Preconditioning Optimal In-Domain Control of Navier-Stokes Equation Using Multilevel Sequentially Semiseparable Matrix Computations

Abstract

In this manuscript, we study preconditioning techniques for optimal in-domain control of the Navier-Stokes equation, where the control only acts on a few parts of the domain. Optimization and linearization of the optimal in-domain control problem results in a generalized linear saddle-point system. The Schur complement for the generalized saddle-point system is very difficult or even impossible to approximate. This prohibits satisfactory performance of the standard block preconditioners. We apply the multilevel sequentially semiseparable (MSSS) preconditioner to the underlying system. Compared with standard block preconditioning techniques, the MSSS preconditioner computes an approximate factorization of the global generalized saddle-point matrix up to a prescribed accuracy in linear computational complexity.
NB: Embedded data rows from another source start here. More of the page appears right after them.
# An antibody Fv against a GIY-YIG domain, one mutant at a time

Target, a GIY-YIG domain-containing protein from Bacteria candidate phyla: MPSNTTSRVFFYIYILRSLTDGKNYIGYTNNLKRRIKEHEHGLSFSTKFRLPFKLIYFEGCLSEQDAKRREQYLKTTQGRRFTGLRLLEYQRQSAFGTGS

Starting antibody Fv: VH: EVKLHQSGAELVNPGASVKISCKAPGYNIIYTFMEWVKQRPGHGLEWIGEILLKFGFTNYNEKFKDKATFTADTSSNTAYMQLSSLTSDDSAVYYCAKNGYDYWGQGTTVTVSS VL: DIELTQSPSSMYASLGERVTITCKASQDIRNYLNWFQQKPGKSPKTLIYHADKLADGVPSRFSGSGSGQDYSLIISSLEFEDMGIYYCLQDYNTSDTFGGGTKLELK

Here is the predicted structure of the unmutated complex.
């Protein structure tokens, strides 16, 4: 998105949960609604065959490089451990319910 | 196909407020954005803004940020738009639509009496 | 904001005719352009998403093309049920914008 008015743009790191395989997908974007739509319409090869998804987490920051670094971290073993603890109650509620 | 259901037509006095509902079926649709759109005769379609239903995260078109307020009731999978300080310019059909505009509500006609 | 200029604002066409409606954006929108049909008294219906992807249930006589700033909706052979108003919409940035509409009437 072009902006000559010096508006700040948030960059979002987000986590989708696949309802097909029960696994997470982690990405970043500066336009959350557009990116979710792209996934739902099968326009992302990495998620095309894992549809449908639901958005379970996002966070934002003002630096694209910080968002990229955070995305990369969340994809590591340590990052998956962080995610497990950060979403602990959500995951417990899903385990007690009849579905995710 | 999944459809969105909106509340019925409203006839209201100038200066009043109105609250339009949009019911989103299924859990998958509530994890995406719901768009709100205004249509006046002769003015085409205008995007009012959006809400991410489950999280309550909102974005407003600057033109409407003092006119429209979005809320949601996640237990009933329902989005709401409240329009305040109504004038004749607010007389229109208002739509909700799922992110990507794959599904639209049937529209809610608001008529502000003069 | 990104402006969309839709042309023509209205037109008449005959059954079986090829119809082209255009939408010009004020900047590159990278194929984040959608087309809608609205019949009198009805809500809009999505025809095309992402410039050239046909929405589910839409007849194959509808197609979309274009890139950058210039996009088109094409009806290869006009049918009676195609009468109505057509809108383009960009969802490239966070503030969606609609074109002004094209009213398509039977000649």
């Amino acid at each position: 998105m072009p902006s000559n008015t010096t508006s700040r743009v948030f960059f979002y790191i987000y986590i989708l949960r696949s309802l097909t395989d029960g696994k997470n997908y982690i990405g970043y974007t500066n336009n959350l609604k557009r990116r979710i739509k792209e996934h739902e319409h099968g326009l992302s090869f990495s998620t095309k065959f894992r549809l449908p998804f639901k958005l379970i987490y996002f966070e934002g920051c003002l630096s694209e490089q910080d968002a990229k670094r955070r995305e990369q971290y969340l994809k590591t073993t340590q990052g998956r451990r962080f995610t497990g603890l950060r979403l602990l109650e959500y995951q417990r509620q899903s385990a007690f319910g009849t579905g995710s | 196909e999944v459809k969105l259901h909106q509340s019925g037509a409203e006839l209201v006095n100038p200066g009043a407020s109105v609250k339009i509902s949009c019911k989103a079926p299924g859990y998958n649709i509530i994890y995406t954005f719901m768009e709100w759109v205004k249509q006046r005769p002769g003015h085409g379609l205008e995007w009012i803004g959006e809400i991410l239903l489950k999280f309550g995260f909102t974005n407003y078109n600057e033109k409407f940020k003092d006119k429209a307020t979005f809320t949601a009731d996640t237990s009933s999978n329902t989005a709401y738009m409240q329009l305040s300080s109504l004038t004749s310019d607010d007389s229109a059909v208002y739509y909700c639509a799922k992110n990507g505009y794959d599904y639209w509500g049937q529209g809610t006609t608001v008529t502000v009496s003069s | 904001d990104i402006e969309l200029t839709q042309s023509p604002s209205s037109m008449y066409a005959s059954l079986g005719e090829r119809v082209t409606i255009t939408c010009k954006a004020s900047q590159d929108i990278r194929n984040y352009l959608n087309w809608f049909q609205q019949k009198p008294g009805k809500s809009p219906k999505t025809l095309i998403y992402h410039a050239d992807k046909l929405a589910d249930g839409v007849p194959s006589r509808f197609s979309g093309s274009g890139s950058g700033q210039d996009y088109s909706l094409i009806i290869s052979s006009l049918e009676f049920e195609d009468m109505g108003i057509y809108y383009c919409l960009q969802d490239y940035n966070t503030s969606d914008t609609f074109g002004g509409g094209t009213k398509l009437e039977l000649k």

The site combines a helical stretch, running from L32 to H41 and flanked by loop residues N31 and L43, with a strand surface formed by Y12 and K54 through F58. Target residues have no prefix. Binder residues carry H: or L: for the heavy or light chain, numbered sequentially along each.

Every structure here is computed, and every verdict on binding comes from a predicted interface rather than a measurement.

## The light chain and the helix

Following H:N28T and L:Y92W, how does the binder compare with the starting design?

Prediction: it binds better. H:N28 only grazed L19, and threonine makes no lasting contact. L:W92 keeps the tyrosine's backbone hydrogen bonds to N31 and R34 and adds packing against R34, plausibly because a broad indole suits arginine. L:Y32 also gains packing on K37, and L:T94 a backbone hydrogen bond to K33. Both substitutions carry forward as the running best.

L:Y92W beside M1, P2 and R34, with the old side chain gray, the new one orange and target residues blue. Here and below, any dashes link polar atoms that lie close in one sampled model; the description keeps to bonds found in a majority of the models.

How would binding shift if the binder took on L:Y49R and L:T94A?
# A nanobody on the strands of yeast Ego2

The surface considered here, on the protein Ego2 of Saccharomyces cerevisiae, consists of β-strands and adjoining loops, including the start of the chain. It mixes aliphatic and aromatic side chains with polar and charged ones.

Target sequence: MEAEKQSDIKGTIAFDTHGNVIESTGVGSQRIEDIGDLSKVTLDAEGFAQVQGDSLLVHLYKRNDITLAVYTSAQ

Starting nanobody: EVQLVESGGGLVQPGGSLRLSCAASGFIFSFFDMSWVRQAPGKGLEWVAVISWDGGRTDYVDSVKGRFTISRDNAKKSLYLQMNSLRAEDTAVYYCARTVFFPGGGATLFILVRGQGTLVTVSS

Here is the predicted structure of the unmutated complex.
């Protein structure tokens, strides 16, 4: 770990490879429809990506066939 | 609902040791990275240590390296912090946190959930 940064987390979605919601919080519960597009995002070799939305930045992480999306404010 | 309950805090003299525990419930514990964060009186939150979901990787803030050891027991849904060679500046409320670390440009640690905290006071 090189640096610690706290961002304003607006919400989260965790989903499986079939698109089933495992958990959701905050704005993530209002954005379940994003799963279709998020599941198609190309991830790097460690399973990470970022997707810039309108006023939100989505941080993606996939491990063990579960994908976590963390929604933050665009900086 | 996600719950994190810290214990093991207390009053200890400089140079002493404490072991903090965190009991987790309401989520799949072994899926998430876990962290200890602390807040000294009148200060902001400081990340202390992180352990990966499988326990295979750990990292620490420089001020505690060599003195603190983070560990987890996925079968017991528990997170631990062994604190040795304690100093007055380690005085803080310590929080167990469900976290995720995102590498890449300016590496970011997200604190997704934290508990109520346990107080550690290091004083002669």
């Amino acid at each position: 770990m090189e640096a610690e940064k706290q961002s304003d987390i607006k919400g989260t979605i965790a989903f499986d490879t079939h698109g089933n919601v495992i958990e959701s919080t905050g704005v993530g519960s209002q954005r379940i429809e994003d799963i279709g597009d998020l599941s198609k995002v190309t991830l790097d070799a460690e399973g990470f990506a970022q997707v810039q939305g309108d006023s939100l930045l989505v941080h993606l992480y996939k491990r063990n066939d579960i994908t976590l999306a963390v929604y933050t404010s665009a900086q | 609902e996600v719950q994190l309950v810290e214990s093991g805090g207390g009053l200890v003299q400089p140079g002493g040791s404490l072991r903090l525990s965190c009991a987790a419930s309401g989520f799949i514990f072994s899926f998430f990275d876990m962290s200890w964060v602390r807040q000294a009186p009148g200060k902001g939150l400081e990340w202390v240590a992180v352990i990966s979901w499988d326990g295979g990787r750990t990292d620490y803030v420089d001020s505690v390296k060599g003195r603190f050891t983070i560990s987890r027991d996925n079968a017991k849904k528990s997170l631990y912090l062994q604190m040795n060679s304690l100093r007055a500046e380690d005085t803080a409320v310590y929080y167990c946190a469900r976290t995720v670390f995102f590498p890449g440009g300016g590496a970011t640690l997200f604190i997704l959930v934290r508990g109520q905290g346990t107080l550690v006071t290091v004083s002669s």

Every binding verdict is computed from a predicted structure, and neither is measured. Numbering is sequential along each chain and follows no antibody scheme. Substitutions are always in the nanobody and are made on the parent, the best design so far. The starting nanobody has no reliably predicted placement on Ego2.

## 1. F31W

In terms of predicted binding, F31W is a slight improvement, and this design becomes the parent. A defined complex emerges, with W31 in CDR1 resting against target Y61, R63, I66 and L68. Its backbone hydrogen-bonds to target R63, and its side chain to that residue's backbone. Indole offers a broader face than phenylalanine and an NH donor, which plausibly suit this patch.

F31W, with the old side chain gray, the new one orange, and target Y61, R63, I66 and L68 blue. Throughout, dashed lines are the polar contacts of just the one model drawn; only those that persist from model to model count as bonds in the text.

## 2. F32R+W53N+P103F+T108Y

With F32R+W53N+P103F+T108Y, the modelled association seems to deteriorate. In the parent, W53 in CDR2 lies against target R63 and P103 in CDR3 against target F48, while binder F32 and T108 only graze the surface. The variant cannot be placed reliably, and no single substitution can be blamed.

This in turn gives parameter independent convergence for MSSS preconditioned Krylov solvers. We use a simple wind farm control example to illustrate the performance of the MSSS preconditioner. We also ompare with the performance of the state-of-the-art preconditioning techniques. Our results show the superiority of the MSSS preconditioning techniques to standard block preconditioning techniques for optimal in-domain control of the Navier-Stokes equation.